Dataset entries
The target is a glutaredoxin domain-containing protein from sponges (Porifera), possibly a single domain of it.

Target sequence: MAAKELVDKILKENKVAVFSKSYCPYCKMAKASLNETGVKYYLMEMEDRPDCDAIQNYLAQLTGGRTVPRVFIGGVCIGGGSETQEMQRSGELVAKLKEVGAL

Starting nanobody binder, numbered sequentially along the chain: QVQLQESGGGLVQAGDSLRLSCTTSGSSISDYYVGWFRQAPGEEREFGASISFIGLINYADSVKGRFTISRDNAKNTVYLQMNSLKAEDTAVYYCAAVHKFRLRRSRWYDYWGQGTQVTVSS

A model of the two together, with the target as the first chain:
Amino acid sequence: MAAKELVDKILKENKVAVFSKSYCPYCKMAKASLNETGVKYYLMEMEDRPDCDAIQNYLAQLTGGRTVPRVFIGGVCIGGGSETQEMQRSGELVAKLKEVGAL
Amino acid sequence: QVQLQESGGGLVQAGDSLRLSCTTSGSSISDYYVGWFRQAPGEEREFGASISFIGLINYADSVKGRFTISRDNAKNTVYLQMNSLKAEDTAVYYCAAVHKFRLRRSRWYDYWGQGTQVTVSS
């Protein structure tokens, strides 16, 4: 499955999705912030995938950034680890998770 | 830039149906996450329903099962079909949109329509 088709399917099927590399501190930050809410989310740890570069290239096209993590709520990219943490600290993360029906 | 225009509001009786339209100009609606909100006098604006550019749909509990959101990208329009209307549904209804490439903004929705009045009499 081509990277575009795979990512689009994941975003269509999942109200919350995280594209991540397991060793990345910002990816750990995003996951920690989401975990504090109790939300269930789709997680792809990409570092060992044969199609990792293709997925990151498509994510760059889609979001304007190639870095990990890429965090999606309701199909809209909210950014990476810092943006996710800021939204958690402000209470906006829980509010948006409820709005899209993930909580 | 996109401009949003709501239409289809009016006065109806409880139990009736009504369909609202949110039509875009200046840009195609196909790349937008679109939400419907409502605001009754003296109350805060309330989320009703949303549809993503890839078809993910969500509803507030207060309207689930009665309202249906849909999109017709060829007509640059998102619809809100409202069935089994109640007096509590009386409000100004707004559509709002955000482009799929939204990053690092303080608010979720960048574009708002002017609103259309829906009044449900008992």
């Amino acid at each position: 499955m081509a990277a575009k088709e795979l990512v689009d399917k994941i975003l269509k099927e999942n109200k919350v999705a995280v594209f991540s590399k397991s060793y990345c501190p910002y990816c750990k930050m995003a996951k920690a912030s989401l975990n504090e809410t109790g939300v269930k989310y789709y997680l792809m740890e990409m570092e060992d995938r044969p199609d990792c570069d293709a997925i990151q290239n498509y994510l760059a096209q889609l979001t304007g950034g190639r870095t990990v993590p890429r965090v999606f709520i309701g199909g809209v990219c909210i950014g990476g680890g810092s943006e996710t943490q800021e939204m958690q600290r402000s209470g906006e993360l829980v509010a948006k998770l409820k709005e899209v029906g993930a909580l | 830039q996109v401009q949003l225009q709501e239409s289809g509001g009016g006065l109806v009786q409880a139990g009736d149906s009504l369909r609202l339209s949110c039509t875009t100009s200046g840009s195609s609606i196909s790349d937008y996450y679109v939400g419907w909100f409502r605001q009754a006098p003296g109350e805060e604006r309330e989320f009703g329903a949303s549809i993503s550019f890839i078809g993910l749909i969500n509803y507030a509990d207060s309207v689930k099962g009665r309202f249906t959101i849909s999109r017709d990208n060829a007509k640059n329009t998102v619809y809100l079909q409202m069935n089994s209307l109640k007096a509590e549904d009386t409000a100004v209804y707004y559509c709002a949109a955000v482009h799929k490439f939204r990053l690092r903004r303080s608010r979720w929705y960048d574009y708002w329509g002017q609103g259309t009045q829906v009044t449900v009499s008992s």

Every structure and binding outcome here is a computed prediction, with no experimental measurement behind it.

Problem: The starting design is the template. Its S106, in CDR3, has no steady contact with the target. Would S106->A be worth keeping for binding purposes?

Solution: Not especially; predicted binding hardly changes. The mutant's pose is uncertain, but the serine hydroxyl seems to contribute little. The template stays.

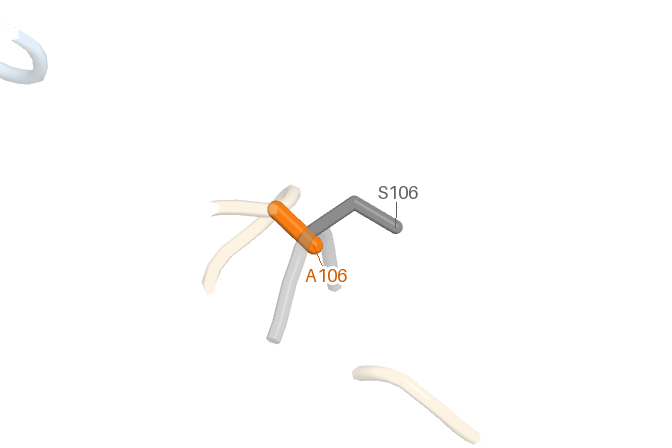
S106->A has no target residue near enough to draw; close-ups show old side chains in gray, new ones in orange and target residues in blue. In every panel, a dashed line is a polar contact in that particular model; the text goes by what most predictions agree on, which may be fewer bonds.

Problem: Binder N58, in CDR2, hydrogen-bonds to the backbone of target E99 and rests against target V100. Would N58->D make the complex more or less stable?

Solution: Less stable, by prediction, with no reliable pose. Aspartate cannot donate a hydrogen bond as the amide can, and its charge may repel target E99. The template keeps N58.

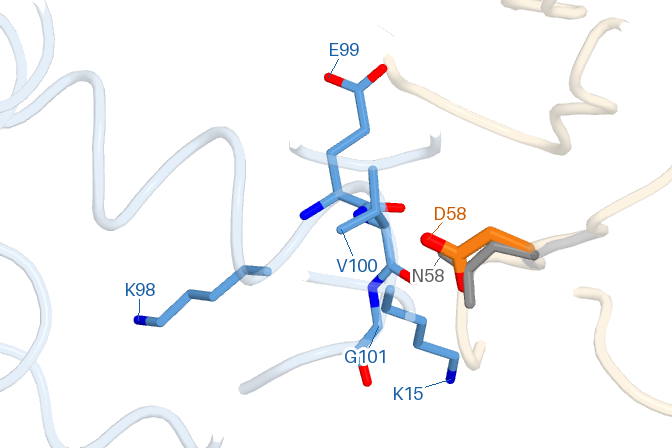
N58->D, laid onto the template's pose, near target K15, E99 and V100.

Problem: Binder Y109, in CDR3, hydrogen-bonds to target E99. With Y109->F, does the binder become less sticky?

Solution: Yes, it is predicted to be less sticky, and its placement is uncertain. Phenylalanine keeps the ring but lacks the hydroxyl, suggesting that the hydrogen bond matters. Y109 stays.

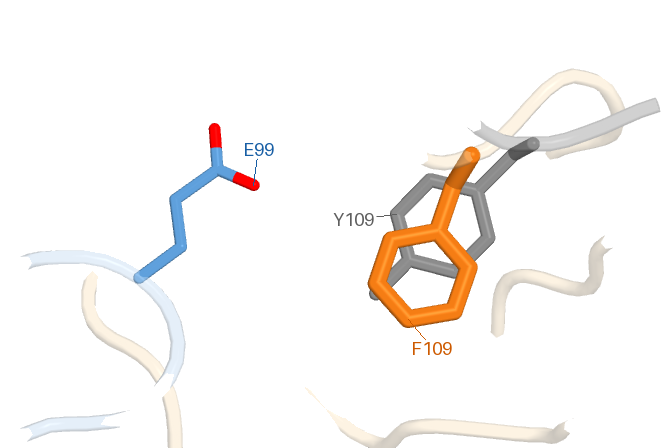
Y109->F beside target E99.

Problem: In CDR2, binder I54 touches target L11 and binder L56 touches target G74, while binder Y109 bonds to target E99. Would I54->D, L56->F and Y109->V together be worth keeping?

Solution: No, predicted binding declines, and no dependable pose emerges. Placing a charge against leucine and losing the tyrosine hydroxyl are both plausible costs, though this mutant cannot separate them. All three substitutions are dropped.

--

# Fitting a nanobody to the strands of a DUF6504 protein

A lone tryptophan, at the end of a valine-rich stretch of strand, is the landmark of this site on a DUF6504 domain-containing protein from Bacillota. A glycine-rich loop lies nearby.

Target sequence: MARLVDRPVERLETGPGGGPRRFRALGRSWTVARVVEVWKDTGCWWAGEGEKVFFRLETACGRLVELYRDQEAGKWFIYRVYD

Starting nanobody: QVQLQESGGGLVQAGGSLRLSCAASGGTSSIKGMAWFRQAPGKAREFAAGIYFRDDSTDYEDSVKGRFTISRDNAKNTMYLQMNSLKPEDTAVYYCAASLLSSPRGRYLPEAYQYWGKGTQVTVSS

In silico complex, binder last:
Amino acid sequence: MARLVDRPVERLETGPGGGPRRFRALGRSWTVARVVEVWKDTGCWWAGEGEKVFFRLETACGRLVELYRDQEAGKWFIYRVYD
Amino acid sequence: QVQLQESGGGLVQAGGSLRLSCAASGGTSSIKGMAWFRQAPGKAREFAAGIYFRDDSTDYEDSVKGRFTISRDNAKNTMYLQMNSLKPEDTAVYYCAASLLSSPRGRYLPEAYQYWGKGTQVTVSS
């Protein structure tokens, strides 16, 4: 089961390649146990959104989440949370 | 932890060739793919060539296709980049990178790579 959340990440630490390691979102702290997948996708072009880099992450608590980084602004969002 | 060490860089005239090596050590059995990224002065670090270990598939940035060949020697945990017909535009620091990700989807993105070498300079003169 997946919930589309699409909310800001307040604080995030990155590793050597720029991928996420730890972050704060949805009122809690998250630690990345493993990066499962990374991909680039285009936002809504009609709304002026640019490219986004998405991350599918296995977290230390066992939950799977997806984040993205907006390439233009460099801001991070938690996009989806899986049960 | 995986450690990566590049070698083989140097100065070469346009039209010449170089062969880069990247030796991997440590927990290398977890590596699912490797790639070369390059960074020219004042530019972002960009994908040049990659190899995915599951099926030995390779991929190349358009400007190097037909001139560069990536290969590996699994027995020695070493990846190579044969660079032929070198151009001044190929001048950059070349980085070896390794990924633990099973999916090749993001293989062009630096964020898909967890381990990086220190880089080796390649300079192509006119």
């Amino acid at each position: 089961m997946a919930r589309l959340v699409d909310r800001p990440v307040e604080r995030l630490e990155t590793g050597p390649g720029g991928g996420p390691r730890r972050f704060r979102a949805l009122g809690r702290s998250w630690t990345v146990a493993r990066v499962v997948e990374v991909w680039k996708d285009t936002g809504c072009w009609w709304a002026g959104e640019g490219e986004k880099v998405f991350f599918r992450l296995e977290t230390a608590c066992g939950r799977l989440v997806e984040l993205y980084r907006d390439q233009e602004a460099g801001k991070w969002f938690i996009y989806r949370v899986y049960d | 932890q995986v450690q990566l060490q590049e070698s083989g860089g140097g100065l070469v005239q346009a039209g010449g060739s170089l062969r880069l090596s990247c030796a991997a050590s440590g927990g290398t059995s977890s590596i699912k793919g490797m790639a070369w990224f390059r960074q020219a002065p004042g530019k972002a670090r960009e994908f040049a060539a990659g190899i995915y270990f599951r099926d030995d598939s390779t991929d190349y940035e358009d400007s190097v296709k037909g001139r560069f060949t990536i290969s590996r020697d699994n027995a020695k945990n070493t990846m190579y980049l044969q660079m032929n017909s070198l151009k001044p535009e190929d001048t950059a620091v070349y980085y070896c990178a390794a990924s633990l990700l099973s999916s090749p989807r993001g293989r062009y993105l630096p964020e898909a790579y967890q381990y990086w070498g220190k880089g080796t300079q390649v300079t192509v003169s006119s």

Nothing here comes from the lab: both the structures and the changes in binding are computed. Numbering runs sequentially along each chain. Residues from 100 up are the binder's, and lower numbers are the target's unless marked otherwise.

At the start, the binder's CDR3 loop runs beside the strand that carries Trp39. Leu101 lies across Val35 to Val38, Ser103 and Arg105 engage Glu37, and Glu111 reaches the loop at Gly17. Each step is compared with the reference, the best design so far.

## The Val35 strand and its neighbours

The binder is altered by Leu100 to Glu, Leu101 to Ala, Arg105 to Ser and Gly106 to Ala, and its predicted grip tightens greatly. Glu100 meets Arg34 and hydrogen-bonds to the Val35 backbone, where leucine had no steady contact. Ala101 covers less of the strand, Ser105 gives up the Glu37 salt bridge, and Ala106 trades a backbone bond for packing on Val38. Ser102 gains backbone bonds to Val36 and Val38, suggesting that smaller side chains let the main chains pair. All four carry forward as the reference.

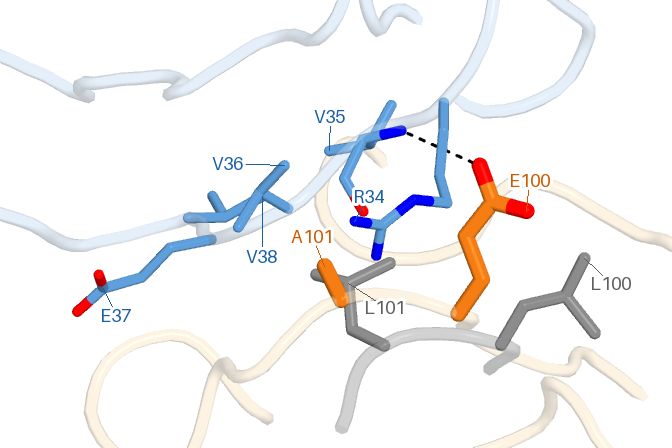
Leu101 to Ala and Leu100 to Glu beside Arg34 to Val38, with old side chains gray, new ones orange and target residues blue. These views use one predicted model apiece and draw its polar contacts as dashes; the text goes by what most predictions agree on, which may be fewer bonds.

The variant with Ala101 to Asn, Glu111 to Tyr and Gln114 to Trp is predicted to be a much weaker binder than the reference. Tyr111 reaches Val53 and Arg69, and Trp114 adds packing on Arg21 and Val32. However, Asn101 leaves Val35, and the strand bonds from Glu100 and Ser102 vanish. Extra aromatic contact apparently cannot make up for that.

...

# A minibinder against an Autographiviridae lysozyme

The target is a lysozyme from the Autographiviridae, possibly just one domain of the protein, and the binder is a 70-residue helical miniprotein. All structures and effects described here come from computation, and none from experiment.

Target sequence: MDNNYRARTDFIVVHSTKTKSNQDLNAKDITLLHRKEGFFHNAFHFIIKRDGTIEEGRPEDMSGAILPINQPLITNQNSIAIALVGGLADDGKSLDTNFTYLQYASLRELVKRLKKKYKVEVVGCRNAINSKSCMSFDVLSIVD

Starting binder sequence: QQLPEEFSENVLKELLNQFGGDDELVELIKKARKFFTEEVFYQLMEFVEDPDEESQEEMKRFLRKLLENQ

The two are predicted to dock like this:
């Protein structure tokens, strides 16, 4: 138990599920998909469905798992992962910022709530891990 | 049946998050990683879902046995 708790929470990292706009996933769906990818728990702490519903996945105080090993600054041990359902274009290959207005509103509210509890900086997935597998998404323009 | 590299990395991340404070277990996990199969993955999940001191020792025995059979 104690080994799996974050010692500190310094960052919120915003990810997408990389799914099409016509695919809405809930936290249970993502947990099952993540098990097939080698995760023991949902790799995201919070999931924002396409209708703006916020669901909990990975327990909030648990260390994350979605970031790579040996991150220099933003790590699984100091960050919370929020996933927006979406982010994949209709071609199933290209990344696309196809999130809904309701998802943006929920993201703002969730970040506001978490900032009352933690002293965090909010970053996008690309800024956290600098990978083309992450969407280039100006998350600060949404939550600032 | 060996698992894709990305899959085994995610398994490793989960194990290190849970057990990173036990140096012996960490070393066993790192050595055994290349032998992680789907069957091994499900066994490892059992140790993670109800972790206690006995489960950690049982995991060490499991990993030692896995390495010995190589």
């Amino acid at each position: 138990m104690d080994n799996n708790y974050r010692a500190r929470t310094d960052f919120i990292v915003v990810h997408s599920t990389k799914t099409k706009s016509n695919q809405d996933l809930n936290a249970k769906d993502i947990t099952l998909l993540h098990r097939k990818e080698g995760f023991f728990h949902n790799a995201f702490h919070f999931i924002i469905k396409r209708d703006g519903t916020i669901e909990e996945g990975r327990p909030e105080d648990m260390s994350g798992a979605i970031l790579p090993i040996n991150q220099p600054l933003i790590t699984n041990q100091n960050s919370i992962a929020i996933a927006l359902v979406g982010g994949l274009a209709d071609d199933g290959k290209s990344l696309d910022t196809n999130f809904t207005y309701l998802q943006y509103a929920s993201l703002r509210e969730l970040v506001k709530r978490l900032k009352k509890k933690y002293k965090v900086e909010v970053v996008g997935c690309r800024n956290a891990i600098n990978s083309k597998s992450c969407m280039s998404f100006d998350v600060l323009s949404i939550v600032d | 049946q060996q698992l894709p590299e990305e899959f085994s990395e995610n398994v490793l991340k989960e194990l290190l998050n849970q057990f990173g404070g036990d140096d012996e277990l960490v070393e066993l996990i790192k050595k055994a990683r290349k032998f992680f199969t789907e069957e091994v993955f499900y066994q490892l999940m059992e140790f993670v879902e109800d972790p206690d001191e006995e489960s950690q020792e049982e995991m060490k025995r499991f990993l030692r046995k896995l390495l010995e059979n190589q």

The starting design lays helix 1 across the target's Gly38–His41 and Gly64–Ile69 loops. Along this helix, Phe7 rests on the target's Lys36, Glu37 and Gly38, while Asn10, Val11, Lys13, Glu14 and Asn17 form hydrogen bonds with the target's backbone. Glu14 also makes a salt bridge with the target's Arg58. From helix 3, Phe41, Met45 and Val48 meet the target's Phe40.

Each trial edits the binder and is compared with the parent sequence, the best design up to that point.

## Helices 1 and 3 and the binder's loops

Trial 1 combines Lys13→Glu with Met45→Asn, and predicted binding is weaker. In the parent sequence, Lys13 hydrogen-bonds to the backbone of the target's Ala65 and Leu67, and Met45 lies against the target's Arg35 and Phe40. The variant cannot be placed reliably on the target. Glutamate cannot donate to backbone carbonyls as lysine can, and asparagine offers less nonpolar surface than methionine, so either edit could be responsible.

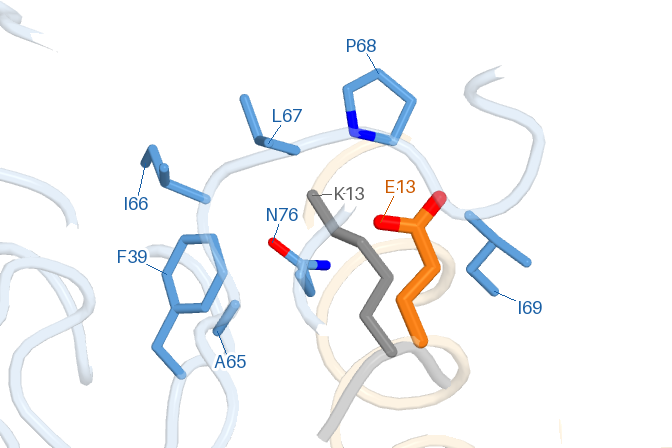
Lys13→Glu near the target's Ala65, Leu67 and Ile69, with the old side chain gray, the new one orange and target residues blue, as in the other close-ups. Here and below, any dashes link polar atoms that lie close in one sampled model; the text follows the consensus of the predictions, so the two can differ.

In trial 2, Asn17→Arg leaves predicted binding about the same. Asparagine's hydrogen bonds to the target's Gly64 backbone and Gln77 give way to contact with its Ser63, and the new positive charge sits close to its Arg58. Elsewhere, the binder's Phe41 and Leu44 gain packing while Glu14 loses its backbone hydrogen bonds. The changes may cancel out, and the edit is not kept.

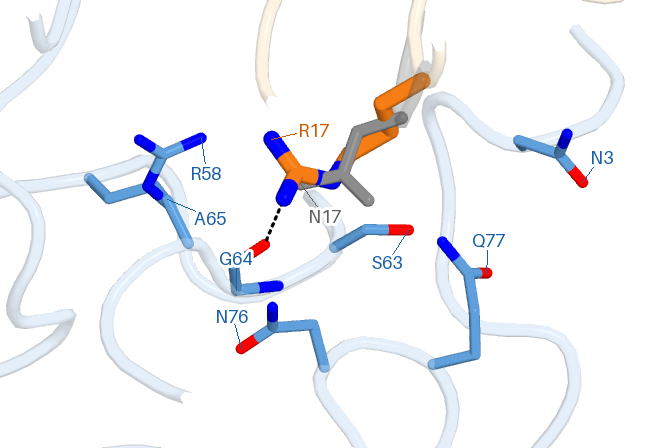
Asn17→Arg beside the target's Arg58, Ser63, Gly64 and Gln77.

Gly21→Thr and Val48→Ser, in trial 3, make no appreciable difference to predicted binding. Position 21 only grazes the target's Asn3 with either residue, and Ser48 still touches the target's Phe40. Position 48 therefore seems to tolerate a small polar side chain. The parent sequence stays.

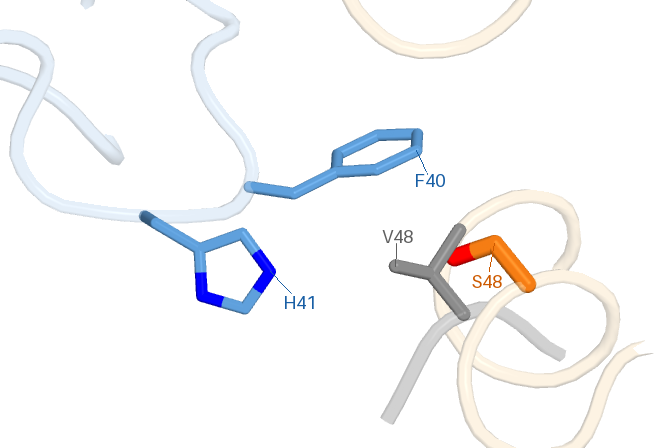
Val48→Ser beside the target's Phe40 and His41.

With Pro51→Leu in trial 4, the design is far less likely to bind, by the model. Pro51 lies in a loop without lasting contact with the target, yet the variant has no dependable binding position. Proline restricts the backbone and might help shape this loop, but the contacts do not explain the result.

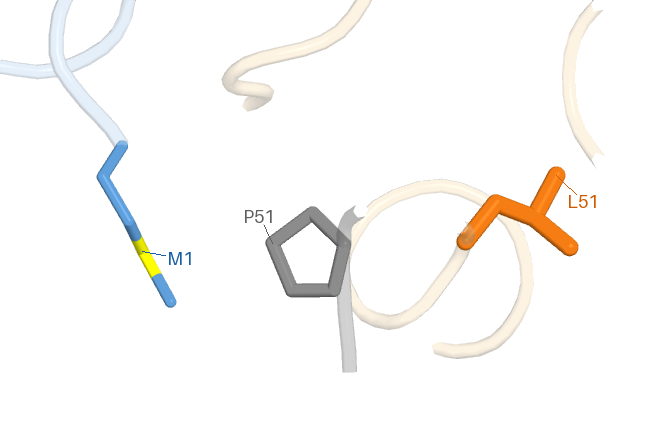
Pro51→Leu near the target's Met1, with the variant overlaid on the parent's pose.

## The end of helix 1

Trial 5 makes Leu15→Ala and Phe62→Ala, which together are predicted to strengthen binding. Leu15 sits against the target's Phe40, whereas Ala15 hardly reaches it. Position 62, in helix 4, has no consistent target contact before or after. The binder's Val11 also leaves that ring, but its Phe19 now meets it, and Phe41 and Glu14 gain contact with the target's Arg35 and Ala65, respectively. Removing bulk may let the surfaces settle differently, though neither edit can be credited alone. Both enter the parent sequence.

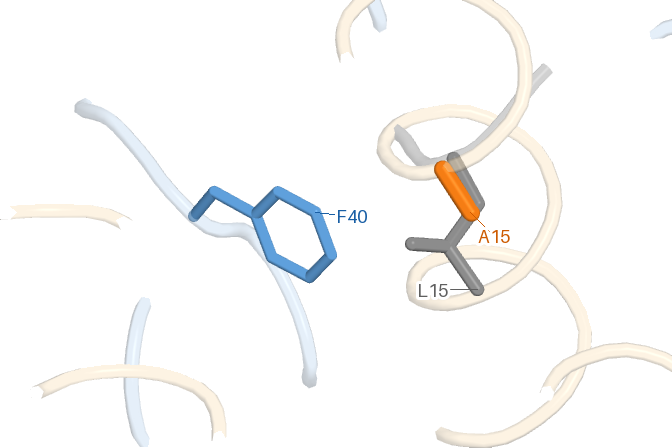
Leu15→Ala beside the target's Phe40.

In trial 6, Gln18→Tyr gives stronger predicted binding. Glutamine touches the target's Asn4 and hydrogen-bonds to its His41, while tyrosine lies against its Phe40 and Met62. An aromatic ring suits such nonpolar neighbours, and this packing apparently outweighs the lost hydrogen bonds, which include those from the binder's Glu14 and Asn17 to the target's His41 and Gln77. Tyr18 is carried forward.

◆ TASK OBJECTIVE
In the entries above, copy each line that contains the string "model".

◆ OUTPUT OF THE EXERCISE
A model of the two together, with the target as the first chain:
S106->A has no target residue near enough to draw; close-ups show old side chains in gray, new ones in orange and target residues in blue. In every panel, a dashed line is a polar contact in that particular model; the text goes by what most predictions agree on, which may be fewer bonds.
Leu101 to Ala and Leu100 to Glu beside Arg34 to Val38, with old side chains gray, new ones orange and target residues blue. These views use one predicted model apiece and draw its polar contacts as dashes; the text goes by what most predictions agree on, which may be fewer bonds.
Lys13→Glu near the target's Ala65, Leu67 and Ile69, with the old side chain gray, the new one orange and target residues blue, as in the other close-ups. Here and below, any dashes link polar atoms that lie close in one sampled model; the text follows the consensus of the predictions, so the two can differ.
With Pro51→Leu in trial 4, the design is far less likely to bind, by the model. Pro51 lies in a loop without lasting contact with the target, yet the variant has no dependable binding position. Proline restricts the backbone and might help shape this loop, but the contacts do not explain the result.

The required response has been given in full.